Cell & Stem Cell Research

Biography

Biography: Mei Wan

Abstract

Multipotent mesenchymal stem cells (MSCs) can mobilize into the circulating blood under many circumstances, such as serious disease, injury, or stress. MSCs then migrate to the remodeling sites and differentiate toward distinct lineages of cells. However, the primary factors and signaling pathways that control MSCs recruitment to the injured sites and their commitment/differentiation into lineage-specific local cells are largely unknown. Here we show that active TGFβ controls the mobilization of MSCs to circulating blood in response to arterial injury and their recruitment to the target sites, where the cells give rise to either endothelial cells to repair the damaged endothelium or smooth muscle cells (SMCs)/myofibroblasts contributing to intimal hyperplasia. In our animal models of arterial injury, about 50% of the neointimal cells were derived from MSC lineages. Using an ex vivo cell migration assay established in our laboratory, we found that TGFβ activated from the injured vessels induces MSC migration, and this effect is mediated by Smad-MCP1 signaling cascade.
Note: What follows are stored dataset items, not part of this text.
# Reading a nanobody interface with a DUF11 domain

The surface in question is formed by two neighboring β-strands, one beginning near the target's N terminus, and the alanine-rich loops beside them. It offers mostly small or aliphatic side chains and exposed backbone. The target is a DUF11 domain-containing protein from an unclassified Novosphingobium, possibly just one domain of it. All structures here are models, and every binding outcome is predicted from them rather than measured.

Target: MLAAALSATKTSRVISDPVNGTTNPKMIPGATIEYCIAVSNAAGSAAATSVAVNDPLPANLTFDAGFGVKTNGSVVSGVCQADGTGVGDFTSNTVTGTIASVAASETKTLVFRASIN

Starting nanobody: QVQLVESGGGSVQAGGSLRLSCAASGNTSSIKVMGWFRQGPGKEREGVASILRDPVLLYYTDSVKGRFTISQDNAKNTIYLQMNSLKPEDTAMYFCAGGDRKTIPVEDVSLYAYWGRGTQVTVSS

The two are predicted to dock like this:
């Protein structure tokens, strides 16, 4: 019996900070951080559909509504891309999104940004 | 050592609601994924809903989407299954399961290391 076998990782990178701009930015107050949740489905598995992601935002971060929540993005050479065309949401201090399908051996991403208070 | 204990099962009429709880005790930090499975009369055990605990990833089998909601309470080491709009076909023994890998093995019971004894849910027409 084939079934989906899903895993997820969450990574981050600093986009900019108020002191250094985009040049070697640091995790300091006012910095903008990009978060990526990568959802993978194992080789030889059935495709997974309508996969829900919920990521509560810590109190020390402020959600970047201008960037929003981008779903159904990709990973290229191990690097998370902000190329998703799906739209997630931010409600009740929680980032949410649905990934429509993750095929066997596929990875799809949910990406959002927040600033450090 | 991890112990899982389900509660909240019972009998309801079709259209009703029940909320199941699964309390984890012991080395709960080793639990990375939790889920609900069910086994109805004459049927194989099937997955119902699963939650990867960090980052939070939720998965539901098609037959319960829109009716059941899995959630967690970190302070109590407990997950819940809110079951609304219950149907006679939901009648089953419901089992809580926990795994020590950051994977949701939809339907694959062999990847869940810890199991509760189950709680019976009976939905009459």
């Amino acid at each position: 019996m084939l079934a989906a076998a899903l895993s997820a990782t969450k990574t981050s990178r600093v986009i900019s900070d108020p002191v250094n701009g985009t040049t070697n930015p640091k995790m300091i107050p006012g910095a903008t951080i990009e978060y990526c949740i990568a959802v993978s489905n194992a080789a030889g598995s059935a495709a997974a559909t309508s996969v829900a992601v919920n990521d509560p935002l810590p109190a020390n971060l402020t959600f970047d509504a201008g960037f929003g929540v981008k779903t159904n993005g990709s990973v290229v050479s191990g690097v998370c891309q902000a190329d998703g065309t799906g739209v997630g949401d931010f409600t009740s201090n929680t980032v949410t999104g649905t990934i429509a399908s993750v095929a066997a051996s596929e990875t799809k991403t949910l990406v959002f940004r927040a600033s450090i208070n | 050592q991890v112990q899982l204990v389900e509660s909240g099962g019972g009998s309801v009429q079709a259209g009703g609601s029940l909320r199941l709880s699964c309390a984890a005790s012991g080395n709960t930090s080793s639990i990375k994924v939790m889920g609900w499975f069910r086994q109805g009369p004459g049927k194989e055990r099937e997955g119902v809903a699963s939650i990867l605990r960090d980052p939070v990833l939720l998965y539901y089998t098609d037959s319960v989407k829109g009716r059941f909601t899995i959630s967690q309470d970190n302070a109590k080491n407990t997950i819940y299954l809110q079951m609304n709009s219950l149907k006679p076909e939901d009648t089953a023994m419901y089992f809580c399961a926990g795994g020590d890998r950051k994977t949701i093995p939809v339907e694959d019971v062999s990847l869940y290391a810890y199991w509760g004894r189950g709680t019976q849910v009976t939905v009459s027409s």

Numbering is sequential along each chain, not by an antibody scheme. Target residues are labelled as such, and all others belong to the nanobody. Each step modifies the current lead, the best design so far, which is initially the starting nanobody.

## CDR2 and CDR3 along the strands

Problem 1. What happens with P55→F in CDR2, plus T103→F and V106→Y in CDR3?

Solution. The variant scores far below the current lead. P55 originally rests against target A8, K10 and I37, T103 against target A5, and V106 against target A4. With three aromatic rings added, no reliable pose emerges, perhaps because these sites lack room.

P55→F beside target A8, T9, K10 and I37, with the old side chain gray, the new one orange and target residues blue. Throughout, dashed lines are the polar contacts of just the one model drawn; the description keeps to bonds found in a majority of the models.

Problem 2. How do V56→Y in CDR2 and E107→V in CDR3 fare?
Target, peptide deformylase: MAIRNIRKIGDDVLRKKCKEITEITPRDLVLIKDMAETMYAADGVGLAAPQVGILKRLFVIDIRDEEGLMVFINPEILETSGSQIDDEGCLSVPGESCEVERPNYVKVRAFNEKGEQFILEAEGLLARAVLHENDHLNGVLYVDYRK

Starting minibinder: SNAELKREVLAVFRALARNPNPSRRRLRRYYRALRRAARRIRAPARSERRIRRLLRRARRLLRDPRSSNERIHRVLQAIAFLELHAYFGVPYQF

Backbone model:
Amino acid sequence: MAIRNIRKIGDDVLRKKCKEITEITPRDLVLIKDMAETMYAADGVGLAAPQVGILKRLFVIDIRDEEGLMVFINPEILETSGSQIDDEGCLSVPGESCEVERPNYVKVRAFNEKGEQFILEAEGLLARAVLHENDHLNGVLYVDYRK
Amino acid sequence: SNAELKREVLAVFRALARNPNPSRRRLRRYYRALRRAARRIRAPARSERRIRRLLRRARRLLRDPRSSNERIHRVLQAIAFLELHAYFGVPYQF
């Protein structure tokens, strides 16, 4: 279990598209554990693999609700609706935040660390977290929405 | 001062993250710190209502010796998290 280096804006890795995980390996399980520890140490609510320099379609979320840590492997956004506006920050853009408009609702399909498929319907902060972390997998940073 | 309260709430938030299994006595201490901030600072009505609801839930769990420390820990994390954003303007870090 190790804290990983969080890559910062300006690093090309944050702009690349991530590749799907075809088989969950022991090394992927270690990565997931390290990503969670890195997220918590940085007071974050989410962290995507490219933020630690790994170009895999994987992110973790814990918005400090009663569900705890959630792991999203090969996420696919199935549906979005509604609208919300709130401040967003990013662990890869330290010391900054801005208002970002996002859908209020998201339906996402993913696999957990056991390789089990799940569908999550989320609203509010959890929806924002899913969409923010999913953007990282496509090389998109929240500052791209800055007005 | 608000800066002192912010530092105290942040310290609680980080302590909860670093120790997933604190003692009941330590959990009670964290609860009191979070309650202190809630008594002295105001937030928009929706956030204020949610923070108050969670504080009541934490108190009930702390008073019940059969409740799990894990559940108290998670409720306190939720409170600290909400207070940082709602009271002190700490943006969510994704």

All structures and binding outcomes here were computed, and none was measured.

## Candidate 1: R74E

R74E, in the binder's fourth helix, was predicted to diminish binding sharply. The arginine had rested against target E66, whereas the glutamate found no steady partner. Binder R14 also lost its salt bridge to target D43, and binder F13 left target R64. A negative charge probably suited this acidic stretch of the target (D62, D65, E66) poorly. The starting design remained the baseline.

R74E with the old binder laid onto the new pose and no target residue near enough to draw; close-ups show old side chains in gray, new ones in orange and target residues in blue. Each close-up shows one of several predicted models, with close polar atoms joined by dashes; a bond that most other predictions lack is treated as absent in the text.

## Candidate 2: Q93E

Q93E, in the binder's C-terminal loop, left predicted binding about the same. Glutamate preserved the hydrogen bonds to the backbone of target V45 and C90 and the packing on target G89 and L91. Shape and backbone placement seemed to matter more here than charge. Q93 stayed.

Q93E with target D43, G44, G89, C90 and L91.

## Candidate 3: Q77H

Moreover, active TGFβ produced from the injured vessels also activated RhoA-ROCK signaling in MSCs and induced their differentiation to SMC/myofibroblastic neointimal cells. Inactivation of ROCK maintains the stemness of MSCs and their differentiation capacity to endothelial cells. Importantly, treatment of the arterial injured mice with ROCK inhibitor promoted re-endothelialization and inhibited neointima formation of the vessels. Thus, pharmacotherapies that inhibit RhoA-ROCK signaling offer a new therapeutic target for treating cardiovascular disease by promoting endothelium repair and inhibiting pathological intimal hyperplasia.